Coffee is more than just the crucial beverage that makes it easier to face the workday. It provides comfort, culture, and is an essential source of the caffeine that Harvard neuroscientist Charles Czeisler says makes modern life possible.
But the global coffee supply is currently at risk, with shortages already starting to affect the world.
By 2080, the report estimates that wild coffee (which helps us find genetic varietals that might be more resistant to climate stress) will go extinct.
Coffee shortages that make it harder to get good coffee and that hurt the livelihoods of 25 million coffee farmers around the globe are already having an effect, and it’s not just environmental research groups that are concerned about future access to coffee. Advisors for corporate giants like Starbucks and Lavazza agree.
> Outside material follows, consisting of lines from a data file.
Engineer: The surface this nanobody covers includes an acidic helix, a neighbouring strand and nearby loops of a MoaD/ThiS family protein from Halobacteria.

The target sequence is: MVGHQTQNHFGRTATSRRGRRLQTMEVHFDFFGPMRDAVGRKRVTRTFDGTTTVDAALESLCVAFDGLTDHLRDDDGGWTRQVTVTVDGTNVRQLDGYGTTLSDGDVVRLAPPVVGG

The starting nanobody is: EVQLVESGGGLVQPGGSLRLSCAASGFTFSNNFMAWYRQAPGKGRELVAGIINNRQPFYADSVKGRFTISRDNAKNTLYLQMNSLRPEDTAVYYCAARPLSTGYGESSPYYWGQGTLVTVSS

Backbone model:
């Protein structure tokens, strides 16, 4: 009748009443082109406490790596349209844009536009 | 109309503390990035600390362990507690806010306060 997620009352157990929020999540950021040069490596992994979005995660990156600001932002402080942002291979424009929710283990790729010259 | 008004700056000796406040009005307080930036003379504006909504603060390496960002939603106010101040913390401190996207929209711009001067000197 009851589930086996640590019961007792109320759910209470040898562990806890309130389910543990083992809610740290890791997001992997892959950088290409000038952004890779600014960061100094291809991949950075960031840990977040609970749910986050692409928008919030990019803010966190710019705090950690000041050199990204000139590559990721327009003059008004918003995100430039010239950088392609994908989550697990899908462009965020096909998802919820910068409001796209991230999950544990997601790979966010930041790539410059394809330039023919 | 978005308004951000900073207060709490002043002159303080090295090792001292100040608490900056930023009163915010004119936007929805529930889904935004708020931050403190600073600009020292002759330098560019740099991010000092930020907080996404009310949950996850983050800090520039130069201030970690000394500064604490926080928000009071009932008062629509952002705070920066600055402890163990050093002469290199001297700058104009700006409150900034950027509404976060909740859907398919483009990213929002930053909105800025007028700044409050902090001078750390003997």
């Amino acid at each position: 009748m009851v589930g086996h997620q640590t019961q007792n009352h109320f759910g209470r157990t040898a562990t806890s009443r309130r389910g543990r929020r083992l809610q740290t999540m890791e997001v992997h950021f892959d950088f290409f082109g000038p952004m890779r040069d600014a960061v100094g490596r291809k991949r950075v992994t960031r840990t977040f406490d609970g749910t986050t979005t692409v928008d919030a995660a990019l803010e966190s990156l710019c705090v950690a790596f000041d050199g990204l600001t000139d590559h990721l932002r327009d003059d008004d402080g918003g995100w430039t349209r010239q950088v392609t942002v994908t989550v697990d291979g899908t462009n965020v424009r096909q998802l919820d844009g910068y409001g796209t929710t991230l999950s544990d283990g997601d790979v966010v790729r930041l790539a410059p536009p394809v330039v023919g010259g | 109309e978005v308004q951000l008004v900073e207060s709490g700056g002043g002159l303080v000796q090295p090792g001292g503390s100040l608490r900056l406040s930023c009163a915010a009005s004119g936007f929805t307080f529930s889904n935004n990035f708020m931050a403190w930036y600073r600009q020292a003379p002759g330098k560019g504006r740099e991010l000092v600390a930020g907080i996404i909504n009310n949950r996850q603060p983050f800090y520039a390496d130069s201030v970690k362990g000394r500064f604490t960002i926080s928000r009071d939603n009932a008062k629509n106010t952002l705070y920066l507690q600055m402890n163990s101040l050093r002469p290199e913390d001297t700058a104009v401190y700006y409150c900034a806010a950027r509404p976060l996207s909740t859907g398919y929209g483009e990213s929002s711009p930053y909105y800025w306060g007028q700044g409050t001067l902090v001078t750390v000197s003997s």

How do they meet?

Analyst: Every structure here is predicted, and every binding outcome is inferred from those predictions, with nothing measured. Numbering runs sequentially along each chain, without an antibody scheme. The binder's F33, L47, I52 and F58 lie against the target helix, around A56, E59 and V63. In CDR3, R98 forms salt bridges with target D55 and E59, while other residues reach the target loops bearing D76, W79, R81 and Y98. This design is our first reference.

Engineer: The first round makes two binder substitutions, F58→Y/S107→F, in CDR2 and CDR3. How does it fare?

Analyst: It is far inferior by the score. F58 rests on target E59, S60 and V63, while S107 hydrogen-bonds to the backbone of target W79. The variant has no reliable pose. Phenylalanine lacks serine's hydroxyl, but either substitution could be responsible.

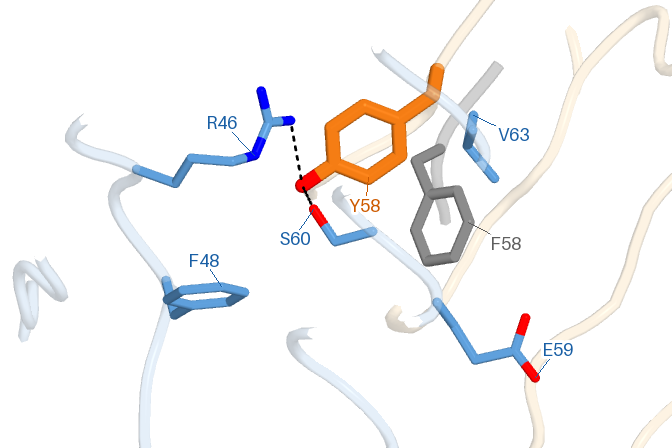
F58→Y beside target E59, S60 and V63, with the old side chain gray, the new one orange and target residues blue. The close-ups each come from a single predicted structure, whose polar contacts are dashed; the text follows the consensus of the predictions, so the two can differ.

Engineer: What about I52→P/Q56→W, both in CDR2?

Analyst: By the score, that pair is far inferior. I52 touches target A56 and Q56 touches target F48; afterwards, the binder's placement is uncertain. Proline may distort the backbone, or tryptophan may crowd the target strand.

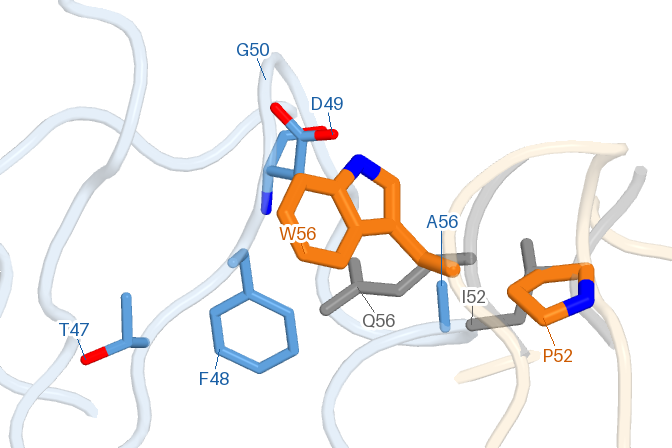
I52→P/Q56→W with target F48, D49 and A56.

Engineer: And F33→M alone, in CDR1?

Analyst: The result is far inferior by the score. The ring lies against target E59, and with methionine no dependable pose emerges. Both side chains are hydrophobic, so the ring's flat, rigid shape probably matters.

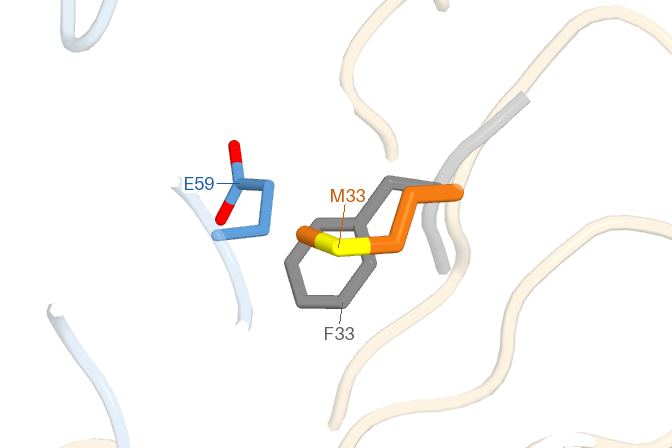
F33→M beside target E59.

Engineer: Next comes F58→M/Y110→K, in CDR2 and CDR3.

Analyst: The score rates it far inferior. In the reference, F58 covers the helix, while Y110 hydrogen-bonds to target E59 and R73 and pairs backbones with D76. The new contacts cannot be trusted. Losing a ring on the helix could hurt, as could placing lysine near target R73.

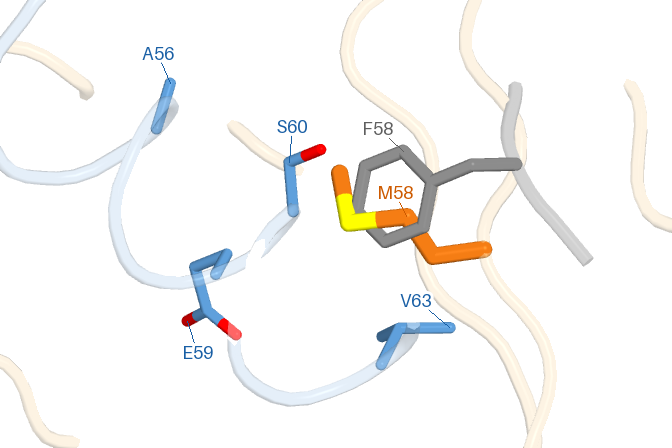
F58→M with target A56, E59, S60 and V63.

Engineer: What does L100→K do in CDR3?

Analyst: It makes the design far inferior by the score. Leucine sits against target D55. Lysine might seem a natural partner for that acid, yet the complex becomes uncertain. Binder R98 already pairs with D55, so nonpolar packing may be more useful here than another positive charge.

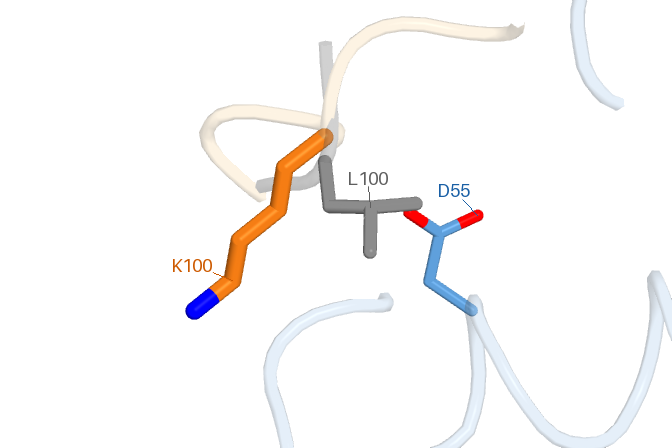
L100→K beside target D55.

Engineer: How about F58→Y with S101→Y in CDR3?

“We have a cloud hovering over our head. It’s dramatically serious,” Mario Cerutti, Green Coffee and Corporate Relations Partner at Lavazza, said at a hospitality conference in Italy in 2015.
“Climate change can have a significant adverse effect in the short term,” he said. “It’s no longer about the future; it’s the present.”
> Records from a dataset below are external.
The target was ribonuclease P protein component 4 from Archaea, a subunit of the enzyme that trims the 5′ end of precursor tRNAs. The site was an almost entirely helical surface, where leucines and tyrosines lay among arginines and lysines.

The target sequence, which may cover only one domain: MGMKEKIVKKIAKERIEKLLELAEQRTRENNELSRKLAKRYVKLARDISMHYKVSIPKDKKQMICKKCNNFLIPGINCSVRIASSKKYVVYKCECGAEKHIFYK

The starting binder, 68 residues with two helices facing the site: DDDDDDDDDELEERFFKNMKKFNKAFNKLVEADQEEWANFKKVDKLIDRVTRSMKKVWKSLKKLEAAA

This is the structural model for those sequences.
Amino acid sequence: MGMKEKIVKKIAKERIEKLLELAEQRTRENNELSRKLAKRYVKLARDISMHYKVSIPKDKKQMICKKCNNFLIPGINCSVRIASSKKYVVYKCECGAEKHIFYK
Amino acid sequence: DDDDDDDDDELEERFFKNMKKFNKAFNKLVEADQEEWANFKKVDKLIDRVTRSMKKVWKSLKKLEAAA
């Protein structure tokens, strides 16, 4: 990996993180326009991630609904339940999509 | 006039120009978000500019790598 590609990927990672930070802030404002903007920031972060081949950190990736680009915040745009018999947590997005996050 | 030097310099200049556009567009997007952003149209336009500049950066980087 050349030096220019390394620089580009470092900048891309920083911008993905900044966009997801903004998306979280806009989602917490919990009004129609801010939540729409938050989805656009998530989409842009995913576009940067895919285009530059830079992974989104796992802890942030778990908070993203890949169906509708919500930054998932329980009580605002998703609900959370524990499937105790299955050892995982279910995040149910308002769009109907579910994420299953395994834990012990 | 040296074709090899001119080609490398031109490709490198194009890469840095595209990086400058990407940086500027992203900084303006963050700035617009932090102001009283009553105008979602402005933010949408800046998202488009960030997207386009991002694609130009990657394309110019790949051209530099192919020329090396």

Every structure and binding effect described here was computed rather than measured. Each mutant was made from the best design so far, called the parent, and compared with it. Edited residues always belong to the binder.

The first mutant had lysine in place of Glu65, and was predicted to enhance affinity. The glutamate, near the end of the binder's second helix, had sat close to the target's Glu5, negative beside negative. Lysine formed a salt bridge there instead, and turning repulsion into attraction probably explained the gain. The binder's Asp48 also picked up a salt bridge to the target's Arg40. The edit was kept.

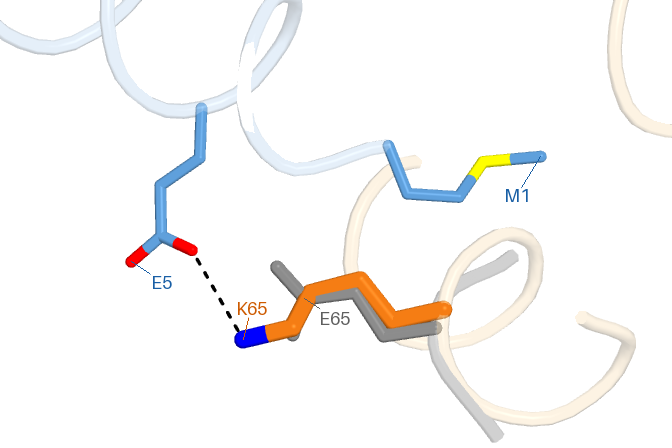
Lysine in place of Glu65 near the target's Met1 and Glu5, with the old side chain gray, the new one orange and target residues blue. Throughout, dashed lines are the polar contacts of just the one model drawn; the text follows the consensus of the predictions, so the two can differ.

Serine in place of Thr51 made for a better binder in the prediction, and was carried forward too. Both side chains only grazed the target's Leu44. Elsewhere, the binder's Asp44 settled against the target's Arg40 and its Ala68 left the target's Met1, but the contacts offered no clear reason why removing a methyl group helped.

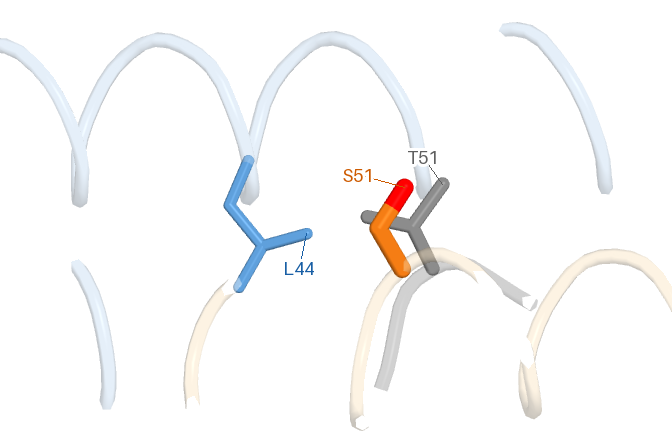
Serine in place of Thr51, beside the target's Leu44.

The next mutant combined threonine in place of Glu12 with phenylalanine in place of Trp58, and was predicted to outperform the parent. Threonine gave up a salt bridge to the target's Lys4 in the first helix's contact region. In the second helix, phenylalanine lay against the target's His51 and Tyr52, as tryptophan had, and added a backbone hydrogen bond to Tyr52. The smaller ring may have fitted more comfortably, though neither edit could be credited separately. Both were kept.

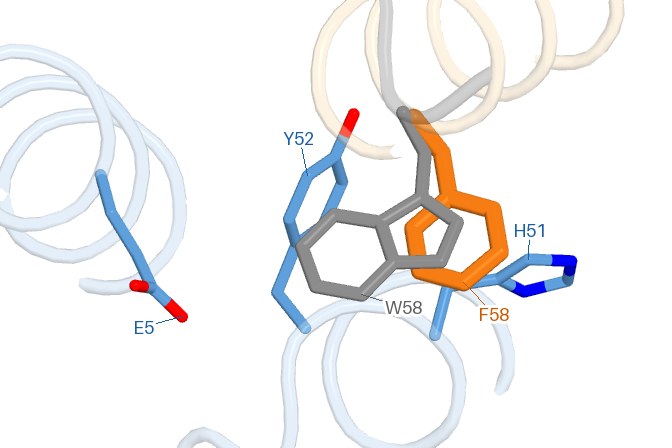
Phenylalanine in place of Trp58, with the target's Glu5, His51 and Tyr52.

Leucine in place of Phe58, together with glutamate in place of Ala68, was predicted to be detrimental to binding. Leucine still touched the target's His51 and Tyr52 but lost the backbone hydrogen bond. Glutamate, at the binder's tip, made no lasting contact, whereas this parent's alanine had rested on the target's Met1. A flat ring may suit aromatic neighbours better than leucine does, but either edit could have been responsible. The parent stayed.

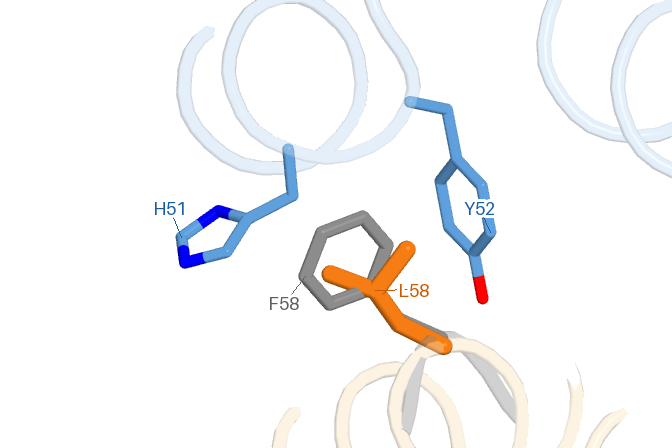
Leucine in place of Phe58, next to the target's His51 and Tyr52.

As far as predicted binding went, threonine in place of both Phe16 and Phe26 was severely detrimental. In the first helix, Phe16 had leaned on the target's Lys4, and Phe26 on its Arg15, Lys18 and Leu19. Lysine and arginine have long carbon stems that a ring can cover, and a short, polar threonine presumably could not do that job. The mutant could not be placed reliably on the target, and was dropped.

What’s happening to coffee?
People drink more than 2.25 billion cups of coffee each and every day. The coffee industry is a major one, producing the second most valuable export for developing countries. But the better and more commonly grown type of coffee, Coffea Arabica, can only thrive in very specific conditions.
For now, that means tropical highlands around the globe, from Central America and Brazil to Indonesia, Vietnam, and East Africa, its place of origin.
But a warming world and extreme weather, including both heavy rains and drought, are making it harder to grow coffee in these regions, according to the report. Temperature and heavy rain have helped a fungus called Coffee Leaf Rust spread through Central America and into South America, destroying crops. Pests like the Coffee Berry Borer are spreading for the same reasons. Drought in Brazil cut coffee production by around 30% in 2014 in Minas Gerais, a major coffee region.
Even a half a degree of temperature change can make a region that used to be a coffee gold mine unsuitable. Moving production to higher altitudes is not always feasible and can be especially difficult for the small farmers that make up 80-90% of coffee growers.
By 2050, half of currently suitable land will no longer be suitable, unless the world can limit warming to the 1.5-2 degree Celsius rise that was set as a goal at the 2016 Paris Climate Agreement, and really, even 1.5 degrees is pushing it for most farmers.
It’s not a completely hopeless scenario — cutting emissions and limiting warming to 1.5 degrees would make a big difference, both for individual coffee lovers and for the 120 million people who make a living from the coffee supply chain. Buying coffee from groups that provide fair incomes to farmers can help those communities adapt.
But this is a serious situation and one worth paying attention to now, before problems get worse down the line.
As Starbucks sustainability director Jim Hanna told The Guardian in 2011 — five years ago — it’s urgent.
“If we sit by and wait until the impacts of climate change are so severe that is impacting our supply chain then that puts us at a greater risk,” he said. “From a business perspective we really need to address this now, and to look five, 10, and 20 years down the road.”